I Agree
I've been known to express a similar opinion of Juan Williams, NPR and Fox News commentator. Jack Kelly at Irish Pennants says of Juan:
I think of Juan Williams as breathtakingly stupid
But he's apparently written a good book:
The question of whether racism or cultural failings are more to blame for the crisis in black America has been much debated in recent years.
In 2004, Bill Cosby weighed in on the side of personal responsibility. Then the "hip-hop intellectual" Michael Eric Dyson, a humanities professor at the University of Pennsylvania, replied with a book, "Is Bill Cosby Right? (Or Has the Black Middle Class Lost Its Mind?)," arguing that Cosby was in a long, sorry tradition of better-off blacks blaming poorer blacks for their own plight -- and letting white society off the hook.

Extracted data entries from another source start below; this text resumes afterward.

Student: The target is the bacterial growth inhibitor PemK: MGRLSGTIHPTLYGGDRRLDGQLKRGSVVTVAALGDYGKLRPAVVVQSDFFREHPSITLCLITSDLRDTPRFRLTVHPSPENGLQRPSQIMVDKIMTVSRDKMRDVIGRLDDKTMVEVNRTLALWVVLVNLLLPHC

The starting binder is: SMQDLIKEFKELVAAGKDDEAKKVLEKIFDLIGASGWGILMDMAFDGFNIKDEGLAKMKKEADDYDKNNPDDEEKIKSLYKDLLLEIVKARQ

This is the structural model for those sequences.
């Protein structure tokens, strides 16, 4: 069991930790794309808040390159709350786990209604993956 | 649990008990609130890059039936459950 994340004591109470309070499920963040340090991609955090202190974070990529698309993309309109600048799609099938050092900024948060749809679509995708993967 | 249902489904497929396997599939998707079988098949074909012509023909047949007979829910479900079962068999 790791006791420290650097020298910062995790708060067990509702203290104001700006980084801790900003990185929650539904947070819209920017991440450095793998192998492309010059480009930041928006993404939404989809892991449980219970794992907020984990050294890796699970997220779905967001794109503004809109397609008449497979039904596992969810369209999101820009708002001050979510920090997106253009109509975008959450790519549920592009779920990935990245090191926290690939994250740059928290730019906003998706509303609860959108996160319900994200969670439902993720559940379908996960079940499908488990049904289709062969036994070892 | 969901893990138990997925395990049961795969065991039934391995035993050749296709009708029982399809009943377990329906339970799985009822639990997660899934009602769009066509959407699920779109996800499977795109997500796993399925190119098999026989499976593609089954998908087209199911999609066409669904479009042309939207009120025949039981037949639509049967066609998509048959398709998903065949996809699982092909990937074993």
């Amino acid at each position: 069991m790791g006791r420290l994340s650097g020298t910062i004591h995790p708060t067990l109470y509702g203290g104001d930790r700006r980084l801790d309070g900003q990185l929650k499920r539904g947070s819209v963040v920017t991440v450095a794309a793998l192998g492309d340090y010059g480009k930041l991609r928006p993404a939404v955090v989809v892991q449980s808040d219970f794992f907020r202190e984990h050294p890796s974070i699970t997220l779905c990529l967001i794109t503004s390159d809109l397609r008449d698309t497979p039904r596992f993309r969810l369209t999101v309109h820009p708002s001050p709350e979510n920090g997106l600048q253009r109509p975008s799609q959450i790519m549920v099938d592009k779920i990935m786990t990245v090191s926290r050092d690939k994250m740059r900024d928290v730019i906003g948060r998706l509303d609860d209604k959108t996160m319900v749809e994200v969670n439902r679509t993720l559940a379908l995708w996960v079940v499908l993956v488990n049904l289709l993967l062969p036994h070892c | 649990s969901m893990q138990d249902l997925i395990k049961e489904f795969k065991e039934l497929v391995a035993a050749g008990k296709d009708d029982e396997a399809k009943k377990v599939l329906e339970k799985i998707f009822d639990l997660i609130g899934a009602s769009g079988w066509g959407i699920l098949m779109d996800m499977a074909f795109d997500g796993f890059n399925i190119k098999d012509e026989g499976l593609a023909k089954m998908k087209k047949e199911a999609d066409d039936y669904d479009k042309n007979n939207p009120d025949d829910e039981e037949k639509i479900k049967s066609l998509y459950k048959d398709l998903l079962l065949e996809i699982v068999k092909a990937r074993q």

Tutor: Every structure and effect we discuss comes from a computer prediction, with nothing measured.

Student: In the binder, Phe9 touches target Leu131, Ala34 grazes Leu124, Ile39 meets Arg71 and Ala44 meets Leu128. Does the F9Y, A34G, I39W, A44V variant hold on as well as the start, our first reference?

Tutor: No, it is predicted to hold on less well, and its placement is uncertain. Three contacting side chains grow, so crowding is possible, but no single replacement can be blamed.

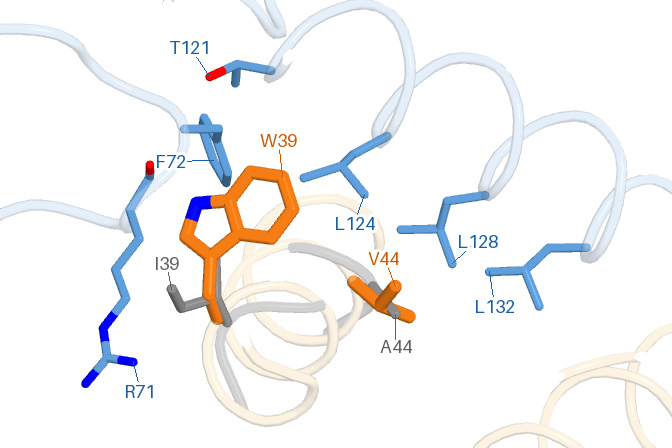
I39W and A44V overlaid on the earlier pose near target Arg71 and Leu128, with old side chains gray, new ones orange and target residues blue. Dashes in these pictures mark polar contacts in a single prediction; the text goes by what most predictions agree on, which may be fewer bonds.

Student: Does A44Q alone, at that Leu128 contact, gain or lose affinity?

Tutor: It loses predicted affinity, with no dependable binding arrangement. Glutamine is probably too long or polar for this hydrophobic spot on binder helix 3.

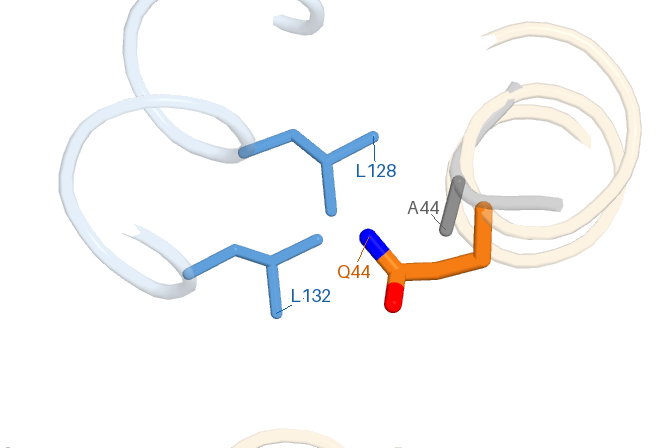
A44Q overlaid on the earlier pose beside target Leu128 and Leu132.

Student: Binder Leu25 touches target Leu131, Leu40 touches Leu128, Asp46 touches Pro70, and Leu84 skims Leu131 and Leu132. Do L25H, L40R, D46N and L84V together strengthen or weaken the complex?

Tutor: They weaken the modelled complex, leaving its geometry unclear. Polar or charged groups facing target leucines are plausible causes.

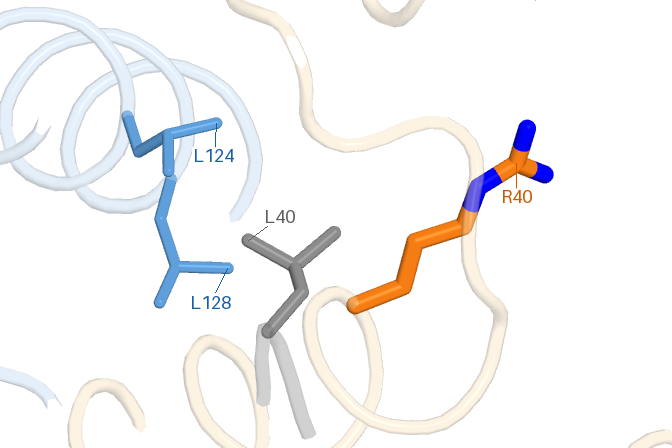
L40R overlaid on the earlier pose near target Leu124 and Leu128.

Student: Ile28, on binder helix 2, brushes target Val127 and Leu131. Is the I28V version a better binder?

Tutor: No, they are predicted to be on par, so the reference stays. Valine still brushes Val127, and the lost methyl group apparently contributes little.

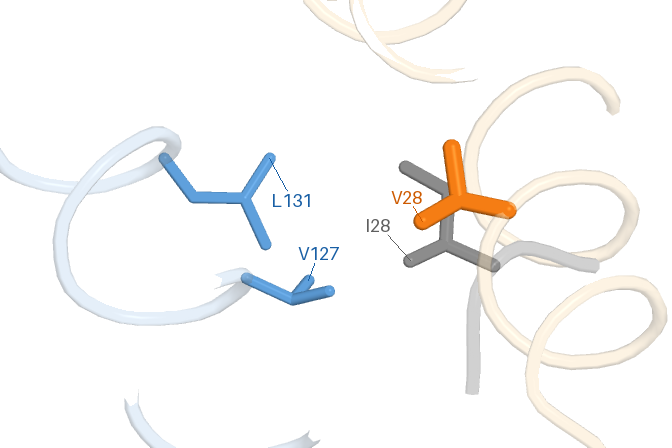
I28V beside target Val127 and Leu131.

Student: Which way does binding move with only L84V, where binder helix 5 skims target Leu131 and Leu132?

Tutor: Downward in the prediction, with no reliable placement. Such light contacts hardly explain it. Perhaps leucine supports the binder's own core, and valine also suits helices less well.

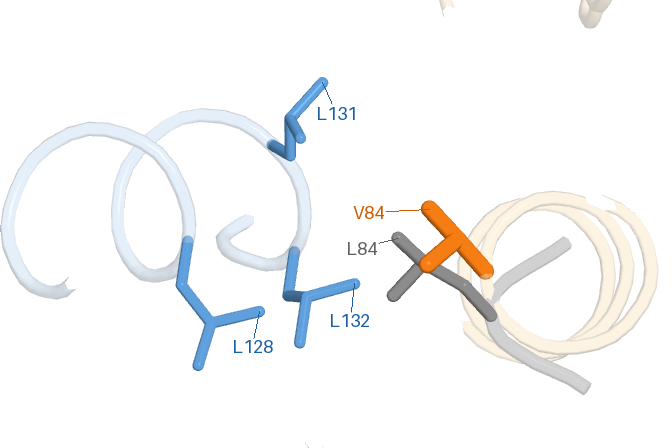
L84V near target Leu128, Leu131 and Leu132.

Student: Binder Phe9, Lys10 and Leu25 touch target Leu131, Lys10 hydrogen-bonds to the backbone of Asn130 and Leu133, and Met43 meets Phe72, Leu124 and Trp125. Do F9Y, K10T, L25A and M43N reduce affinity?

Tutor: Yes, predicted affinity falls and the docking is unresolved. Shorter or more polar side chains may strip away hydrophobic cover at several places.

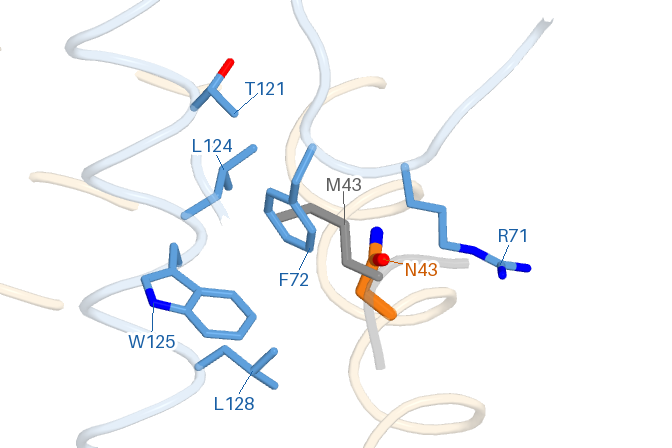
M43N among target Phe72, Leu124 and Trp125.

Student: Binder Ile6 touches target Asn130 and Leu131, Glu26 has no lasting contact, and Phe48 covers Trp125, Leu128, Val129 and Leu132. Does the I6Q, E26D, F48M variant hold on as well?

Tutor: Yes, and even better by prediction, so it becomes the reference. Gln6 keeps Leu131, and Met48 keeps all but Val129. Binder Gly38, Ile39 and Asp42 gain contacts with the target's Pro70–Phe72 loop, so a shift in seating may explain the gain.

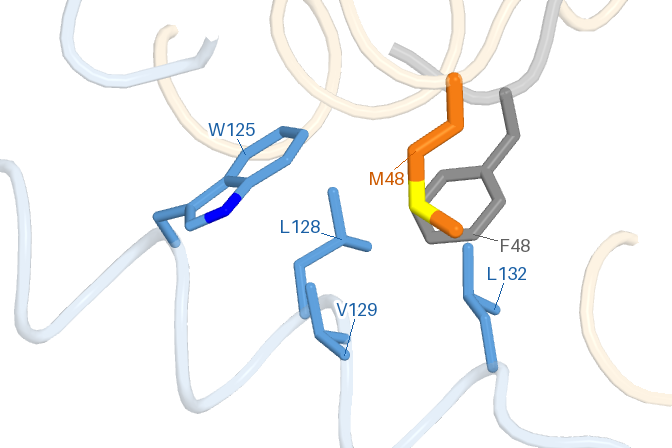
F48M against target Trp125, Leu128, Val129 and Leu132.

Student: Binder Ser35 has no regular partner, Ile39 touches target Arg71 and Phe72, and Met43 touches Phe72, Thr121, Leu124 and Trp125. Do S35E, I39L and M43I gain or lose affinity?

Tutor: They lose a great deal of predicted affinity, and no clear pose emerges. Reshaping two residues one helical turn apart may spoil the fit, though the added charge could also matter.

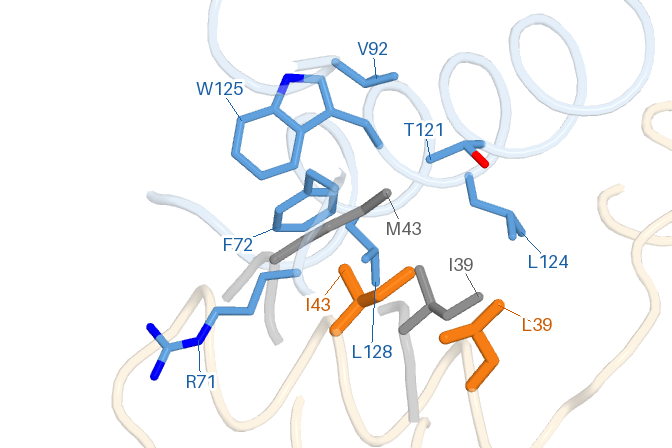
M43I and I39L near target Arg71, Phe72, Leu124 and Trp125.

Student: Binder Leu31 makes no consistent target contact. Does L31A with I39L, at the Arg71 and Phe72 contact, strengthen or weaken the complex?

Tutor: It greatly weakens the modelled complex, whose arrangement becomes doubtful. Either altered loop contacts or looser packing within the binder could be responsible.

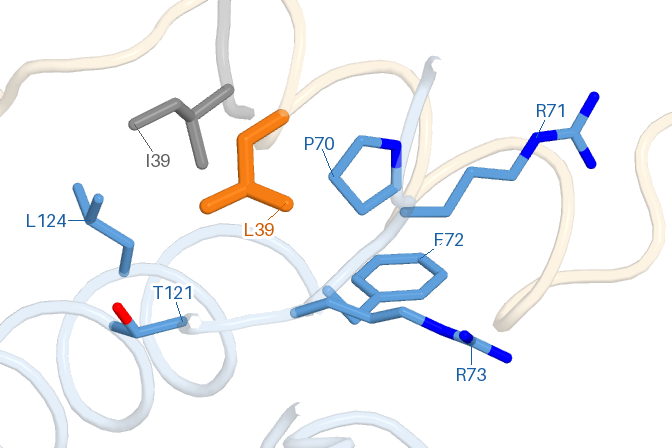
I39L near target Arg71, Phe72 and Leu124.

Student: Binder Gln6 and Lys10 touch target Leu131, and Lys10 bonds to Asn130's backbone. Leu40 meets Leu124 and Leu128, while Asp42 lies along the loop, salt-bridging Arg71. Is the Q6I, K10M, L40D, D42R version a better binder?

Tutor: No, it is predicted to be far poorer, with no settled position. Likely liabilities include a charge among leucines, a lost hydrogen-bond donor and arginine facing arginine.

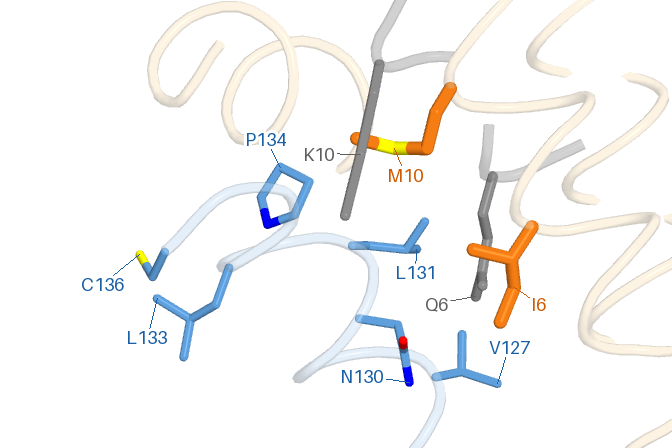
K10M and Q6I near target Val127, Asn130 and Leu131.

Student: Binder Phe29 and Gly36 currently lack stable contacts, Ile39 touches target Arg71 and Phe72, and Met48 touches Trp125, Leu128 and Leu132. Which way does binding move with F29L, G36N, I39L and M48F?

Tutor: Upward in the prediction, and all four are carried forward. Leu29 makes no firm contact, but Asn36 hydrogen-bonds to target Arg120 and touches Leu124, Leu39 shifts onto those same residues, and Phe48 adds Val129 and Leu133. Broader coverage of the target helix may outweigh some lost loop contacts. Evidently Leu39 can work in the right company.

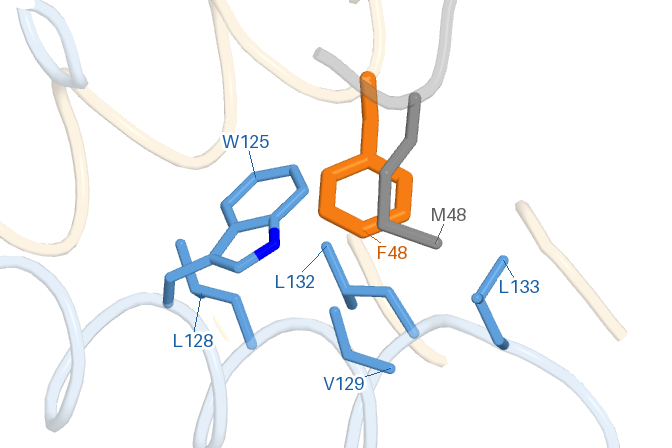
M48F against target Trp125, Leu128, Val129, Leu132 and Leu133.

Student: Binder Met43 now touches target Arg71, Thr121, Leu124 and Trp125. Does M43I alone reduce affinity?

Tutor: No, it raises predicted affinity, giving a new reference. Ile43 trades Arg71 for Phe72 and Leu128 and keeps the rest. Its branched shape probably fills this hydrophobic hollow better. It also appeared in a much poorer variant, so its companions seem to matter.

Now comes Juan Williams and his new book "Enough: The Phony Leaders, Dead-End Movements, and Culture of Failure That Are Undermining Black America -- and What We Can Do About It."
"Bill Cosby was right, but he only told a portion of the story," Williams writes. "This book picks up the baton to continue the race."
I may read the book. But I still have to turn off Fox News when Juan is a commentator.
That was on August 15th. Today, Juan published this op-ed in the Washington Post today. Dean Barnett called it one of the most important such pieces of the year.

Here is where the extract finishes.